▶ [What to work on]: For the records below, please print exactly and only the lines from the one with "Introducing R13→Y/D17→I/D25→P increased" down to the one with "## 4. Q35→E/D58→E", both ends included, omitting the pictures.
──────── Provided data ────────
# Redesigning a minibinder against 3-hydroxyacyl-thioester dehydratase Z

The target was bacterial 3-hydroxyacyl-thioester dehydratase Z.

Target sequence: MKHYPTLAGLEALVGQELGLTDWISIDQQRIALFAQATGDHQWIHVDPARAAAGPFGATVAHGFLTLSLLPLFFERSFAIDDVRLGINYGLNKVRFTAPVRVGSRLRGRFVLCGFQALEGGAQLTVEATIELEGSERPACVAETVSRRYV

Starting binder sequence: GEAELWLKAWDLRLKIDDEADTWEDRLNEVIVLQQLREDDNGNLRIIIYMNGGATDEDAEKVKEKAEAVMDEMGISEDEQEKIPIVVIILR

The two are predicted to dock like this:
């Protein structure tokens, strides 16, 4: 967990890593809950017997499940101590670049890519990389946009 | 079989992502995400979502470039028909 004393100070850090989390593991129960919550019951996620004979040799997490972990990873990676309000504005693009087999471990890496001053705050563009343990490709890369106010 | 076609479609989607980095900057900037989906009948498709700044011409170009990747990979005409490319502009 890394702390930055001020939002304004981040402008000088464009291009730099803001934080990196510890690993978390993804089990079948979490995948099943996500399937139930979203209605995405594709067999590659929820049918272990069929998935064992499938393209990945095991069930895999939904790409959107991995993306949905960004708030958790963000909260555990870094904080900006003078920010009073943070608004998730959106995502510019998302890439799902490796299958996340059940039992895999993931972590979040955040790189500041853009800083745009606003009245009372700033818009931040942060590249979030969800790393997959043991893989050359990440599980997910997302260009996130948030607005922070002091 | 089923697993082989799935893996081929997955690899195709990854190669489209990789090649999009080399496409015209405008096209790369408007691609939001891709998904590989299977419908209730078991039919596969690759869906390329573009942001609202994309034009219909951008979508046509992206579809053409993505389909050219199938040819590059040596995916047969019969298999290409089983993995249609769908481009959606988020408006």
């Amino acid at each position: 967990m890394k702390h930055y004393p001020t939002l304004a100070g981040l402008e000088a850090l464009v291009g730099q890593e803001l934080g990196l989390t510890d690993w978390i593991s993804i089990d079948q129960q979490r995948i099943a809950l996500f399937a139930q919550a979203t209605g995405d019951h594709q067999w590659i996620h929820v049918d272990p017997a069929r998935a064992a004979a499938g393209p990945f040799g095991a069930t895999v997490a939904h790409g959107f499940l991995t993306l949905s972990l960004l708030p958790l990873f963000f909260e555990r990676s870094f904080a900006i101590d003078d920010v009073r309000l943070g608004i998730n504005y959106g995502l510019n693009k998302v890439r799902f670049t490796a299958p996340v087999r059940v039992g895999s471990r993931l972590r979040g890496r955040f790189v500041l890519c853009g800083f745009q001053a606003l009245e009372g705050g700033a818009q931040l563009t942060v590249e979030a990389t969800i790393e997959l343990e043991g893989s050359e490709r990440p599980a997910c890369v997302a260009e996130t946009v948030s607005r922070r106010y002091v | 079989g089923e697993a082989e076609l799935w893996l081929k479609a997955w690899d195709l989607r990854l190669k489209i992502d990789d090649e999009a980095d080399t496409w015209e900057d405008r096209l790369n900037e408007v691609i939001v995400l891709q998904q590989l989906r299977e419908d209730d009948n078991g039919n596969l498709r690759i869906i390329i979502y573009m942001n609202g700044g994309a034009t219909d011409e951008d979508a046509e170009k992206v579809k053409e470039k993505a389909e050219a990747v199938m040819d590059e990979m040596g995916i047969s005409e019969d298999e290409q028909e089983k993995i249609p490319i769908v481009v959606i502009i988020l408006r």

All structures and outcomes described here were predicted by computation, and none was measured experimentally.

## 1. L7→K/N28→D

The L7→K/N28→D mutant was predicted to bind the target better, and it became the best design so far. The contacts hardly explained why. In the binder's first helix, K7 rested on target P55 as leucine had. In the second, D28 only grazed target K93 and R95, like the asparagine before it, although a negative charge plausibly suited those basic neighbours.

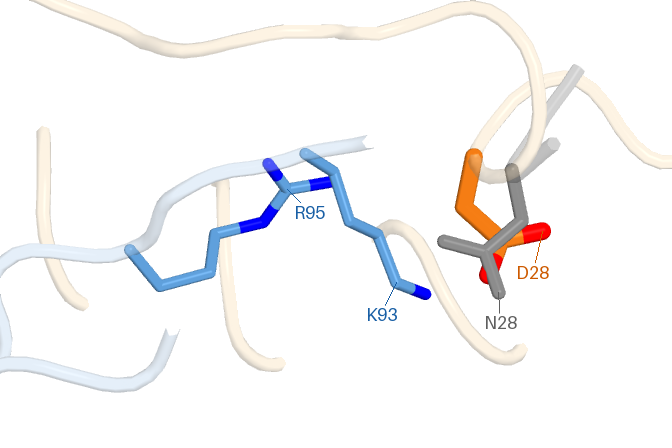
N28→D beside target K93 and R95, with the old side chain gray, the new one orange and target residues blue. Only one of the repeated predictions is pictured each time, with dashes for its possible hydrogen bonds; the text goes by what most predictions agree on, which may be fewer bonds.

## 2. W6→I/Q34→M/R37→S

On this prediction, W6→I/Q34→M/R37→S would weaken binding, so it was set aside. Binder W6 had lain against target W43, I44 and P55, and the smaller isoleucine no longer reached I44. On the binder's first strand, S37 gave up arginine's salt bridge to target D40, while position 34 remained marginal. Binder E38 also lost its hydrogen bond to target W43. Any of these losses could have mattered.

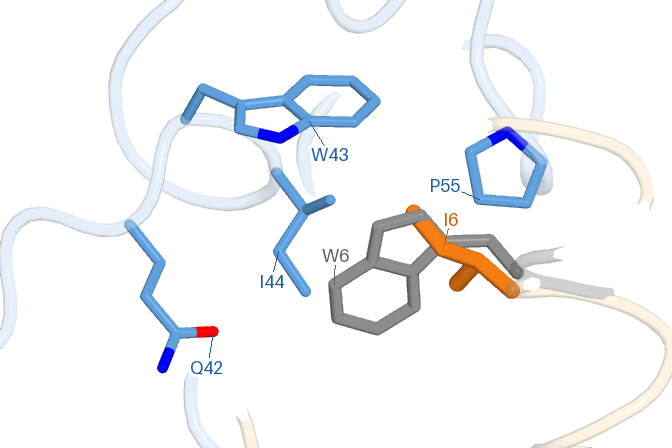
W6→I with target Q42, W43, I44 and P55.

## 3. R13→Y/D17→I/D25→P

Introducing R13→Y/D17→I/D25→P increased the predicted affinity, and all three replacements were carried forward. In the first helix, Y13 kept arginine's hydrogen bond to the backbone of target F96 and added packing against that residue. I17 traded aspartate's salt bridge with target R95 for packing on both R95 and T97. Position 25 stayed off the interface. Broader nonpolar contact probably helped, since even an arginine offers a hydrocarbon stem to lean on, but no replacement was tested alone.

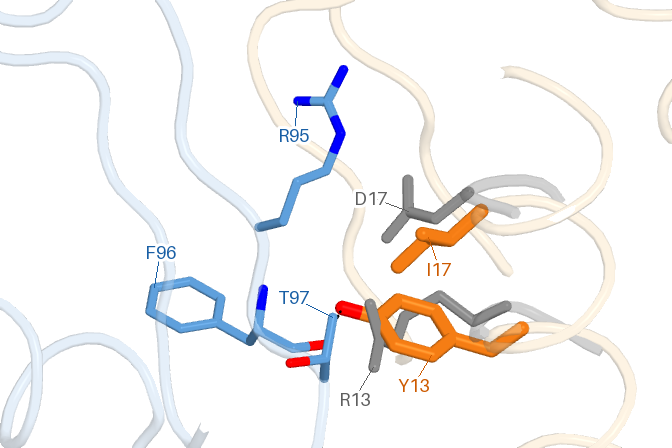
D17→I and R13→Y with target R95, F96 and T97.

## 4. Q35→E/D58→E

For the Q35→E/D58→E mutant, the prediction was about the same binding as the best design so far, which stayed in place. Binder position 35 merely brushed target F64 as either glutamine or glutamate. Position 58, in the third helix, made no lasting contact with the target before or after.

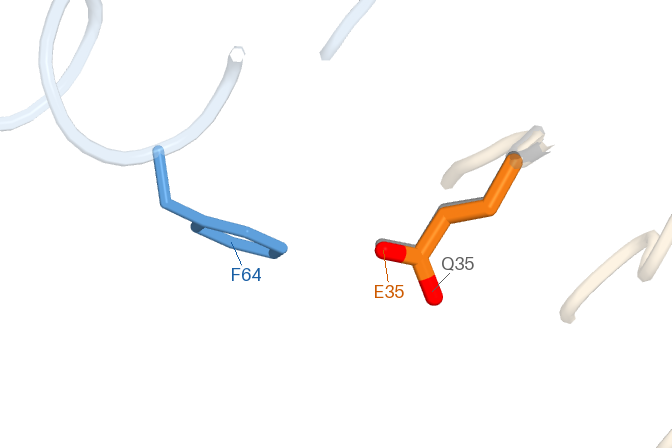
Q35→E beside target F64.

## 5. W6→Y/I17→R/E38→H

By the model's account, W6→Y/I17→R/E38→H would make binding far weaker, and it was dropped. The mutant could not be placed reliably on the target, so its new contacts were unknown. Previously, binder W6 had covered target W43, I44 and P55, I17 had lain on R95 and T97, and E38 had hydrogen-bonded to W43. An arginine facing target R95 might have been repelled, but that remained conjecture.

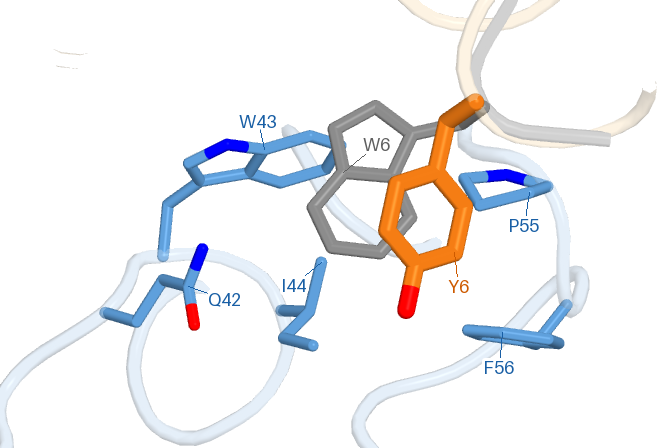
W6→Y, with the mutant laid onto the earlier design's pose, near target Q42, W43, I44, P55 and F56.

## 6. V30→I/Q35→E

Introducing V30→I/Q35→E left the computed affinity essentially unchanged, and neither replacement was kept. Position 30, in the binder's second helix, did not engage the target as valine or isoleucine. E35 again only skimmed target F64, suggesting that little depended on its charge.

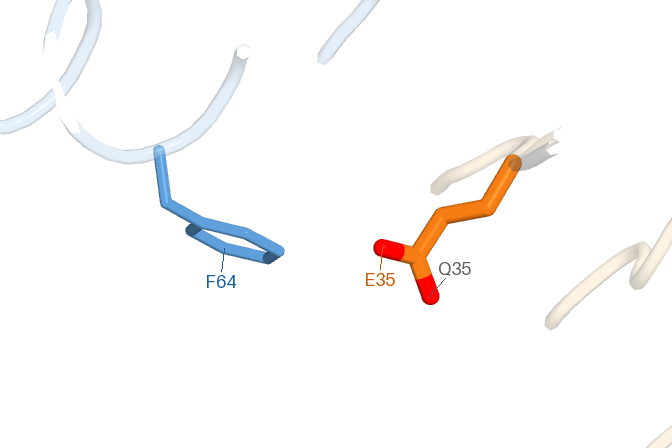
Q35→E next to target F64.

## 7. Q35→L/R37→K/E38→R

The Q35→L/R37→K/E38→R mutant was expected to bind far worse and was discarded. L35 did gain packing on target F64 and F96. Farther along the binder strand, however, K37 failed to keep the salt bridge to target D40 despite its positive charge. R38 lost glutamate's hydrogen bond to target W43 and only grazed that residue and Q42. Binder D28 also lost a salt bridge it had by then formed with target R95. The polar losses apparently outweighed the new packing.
────────
▶ [Response for this exercise]:
Introducing R13→Y/D17→I/D25→P increased the predicted affinity, and all three replacements were carried forward. In the first helix, Y13 kept arginine's hydrogen bond to the backbone of target F96 and added packing against that residue. I17 traded aspartate's salt bridge with target R95 for packing on both R95 and T97. Position 25 stayed off the interface. Broader nonpolar contact probably helped, since even an arginine offers a hydrocarbon stem to lean on, but no replacement was tested alone.

D17→I and R13→Y with target R95, F96 and T97.

## 4. Q35→E/D58→E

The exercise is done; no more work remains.